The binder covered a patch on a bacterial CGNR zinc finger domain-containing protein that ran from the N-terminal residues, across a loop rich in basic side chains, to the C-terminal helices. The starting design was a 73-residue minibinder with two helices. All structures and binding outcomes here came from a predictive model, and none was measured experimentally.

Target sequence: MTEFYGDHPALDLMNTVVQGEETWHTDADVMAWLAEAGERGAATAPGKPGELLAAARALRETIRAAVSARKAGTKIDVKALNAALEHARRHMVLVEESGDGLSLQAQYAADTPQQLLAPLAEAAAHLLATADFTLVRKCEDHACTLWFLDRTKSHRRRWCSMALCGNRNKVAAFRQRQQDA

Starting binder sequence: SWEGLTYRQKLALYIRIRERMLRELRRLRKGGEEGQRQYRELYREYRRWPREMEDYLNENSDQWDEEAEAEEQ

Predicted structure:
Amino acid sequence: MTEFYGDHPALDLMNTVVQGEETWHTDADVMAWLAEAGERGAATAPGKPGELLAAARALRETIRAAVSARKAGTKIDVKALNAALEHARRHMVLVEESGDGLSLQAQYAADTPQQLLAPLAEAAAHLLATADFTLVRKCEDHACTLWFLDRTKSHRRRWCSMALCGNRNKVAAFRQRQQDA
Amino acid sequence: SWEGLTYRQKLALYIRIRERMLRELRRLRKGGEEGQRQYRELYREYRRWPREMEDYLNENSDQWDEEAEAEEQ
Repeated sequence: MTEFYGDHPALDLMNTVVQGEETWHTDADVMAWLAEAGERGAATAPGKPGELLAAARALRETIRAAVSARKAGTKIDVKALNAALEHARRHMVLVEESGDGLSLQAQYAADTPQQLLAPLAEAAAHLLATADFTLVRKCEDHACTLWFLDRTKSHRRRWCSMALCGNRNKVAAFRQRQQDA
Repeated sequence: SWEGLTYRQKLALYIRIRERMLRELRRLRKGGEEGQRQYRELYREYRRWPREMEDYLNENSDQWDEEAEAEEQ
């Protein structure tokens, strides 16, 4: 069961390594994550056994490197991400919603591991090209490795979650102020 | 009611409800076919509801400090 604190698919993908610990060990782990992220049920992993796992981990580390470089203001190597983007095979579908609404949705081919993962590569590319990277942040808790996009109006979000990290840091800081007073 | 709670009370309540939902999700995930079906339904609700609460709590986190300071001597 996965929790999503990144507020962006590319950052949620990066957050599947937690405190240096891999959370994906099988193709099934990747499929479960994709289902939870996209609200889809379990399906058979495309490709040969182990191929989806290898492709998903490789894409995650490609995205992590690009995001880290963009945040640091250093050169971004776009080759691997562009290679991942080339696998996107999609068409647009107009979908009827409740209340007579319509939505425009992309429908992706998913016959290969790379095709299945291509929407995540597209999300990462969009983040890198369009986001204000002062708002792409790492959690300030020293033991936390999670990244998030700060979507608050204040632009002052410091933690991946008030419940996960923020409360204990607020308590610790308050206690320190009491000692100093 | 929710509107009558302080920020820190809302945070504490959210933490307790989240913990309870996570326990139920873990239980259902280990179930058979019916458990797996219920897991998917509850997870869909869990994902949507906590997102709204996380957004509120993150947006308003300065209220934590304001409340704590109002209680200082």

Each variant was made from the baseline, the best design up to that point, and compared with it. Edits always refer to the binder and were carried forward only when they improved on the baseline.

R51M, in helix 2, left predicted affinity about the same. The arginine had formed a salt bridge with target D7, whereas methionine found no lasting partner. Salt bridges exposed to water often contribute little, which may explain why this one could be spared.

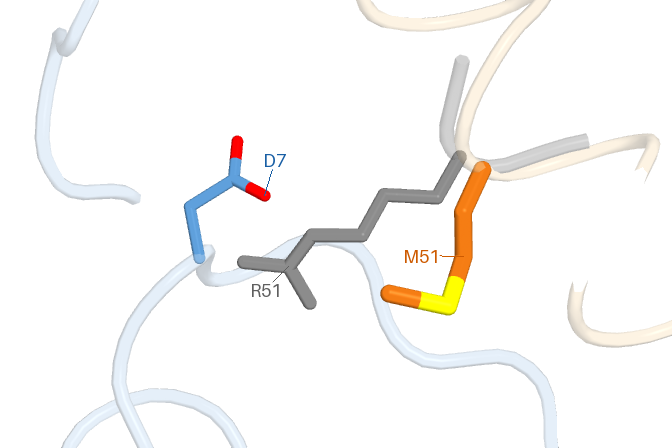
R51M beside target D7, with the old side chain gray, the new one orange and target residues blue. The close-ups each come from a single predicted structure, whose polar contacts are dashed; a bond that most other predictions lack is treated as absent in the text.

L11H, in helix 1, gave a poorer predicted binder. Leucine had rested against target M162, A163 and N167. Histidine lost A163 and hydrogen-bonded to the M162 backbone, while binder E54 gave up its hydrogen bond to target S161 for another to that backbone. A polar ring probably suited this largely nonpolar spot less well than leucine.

::::::::

Lines above that contain the string "this" make up the answer.

R51M, in helix 2, left predicted affinity about the same. The arginine had formed a salt bridge with target D7, whereas methionine found no lasting partner. Salt bridges exposed to water often contribute little, which may explain why this one could be spared.
L11H, in helix 1, gave a poorer predicted binder. Leucine had rested against target M162, A163 and N167. Histidine lost A163 and hydrogen-bonded to the M162 backbone, while binder E54 gave up its hydrogen bond to target S161 for another to that backbone. A polar ring probably suited this largely nonpolar spot less well than leucine.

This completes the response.